● **Assigned task**
Word for word, restate the entries below from their first line through the line that contains "In silico complex, binder".
======
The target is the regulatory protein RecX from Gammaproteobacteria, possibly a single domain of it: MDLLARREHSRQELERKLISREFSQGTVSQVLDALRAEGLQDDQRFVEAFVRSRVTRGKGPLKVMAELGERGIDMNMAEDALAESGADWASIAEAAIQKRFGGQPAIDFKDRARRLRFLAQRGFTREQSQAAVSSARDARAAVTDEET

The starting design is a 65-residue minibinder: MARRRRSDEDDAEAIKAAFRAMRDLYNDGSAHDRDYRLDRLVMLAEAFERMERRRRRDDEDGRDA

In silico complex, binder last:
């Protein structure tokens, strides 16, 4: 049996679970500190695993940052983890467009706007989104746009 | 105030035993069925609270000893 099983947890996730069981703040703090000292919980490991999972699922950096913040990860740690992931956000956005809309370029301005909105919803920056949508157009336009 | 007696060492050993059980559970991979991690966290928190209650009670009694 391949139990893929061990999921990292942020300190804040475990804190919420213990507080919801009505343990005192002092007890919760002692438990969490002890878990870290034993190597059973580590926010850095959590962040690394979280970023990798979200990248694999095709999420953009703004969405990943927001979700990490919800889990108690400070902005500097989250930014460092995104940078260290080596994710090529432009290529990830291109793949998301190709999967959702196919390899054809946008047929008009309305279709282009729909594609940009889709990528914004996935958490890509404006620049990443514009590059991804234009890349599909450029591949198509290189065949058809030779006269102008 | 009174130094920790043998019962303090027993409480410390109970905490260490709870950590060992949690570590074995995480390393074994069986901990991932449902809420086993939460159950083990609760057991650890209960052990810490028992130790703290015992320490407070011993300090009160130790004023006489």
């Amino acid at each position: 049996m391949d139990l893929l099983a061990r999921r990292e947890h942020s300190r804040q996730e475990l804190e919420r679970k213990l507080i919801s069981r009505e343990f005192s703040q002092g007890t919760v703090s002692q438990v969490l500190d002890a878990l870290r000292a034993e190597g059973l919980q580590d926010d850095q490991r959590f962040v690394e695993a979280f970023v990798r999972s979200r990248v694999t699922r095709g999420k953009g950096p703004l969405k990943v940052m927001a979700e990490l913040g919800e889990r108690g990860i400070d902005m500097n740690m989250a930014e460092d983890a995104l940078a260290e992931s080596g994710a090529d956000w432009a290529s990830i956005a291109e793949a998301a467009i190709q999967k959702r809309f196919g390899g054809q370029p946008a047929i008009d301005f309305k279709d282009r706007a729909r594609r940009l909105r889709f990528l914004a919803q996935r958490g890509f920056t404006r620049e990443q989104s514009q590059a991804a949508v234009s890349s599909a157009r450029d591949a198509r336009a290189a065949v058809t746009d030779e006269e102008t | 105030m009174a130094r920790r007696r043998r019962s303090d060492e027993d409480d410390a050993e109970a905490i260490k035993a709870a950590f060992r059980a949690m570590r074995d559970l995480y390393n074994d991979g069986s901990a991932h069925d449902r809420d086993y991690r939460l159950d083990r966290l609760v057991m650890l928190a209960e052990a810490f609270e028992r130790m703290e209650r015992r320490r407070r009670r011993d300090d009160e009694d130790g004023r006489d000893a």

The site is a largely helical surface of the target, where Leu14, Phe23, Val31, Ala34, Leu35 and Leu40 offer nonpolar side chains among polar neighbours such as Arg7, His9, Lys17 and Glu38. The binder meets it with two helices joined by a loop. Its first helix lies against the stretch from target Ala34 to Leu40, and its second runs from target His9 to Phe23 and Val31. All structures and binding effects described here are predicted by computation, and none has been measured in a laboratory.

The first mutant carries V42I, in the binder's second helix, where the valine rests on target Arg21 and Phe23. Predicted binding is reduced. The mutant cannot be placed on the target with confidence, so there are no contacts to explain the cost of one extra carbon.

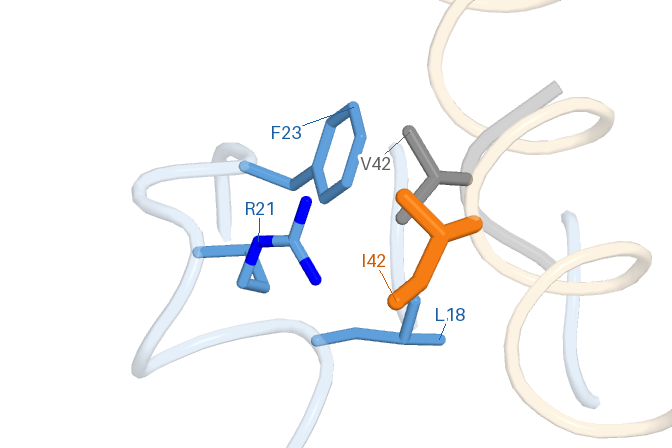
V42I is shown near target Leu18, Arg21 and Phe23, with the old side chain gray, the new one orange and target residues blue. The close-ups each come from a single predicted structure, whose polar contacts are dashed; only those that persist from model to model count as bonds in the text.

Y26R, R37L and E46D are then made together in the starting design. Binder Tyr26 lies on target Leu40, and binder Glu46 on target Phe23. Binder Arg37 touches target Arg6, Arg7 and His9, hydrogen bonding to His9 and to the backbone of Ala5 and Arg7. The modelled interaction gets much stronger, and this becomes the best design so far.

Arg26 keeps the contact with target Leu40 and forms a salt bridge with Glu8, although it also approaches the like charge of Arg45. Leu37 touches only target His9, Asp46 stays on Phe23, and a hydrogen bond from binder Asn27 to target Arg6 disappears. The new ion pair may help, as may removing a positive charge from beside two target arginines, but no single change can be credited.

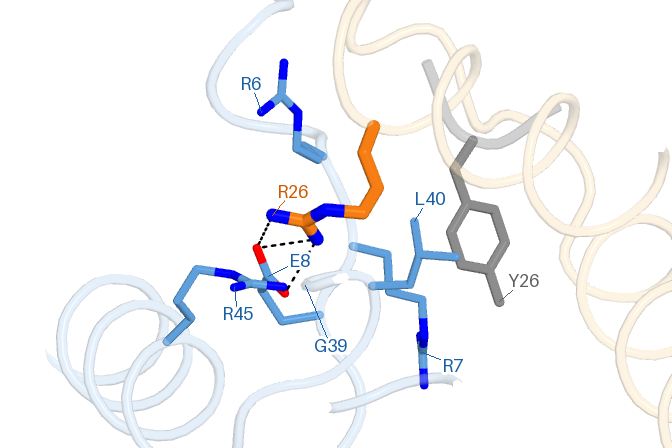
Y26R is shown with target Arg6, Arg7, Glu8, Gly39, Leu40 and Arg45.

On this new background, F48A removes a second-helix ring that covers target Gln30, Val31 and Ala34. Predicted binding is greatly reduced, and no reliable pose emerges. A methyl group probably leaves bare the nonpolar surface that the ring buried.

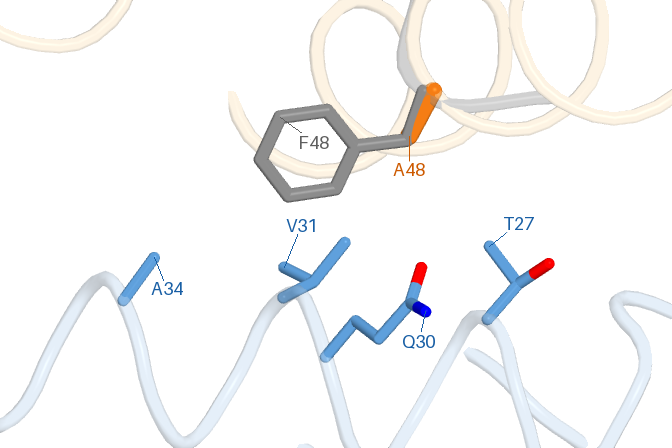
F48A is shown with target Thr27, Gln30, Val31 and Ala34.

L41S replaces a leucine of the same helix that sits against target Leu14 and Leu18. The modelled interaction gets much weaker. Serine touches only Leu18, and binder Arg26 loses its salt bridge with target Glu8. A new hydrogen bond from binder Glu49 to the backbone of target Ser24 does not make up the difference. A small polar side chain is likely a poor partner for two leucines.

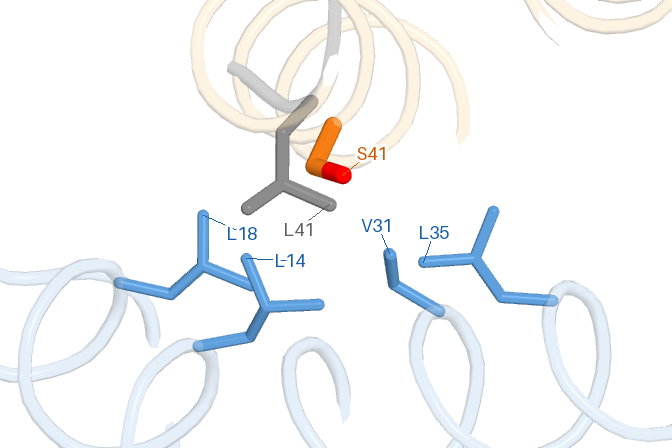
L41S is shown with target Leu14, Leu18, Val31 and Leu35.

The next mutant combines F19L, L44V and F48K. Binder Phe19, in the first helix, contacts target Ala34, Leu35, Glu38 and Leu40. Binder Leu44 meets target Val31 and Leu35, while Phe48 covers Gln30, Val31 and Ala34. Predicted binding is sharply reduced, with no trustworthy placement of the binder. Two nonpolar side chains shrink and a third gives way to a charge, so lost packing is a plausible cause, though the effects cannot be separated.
======
● **Output for this exercise**
The target is the regulatory protein RecX from Gammaproteobacteria, possibly a single domain of it: MDLLARREHSRQELERKLISREFSQGTVSQVLDALRAEGLQDDQRFVEAFVRSRVTRGKGPLKVMAELGERGIDMNMAEDALAESGADWASIAEAAIQKRFGGQPAIDFKDRARRLRFLAQRGFTREQSQAAVSSARDARAAVTDEET

The starting design is a 65-residue minibinder: MARRRRSDEDDAEAIKAAFRAMRDLYNDGSAHDRDYRLDRLVMLAEAFERMERRRRRDDEDGRDA

In silico complex, binder last:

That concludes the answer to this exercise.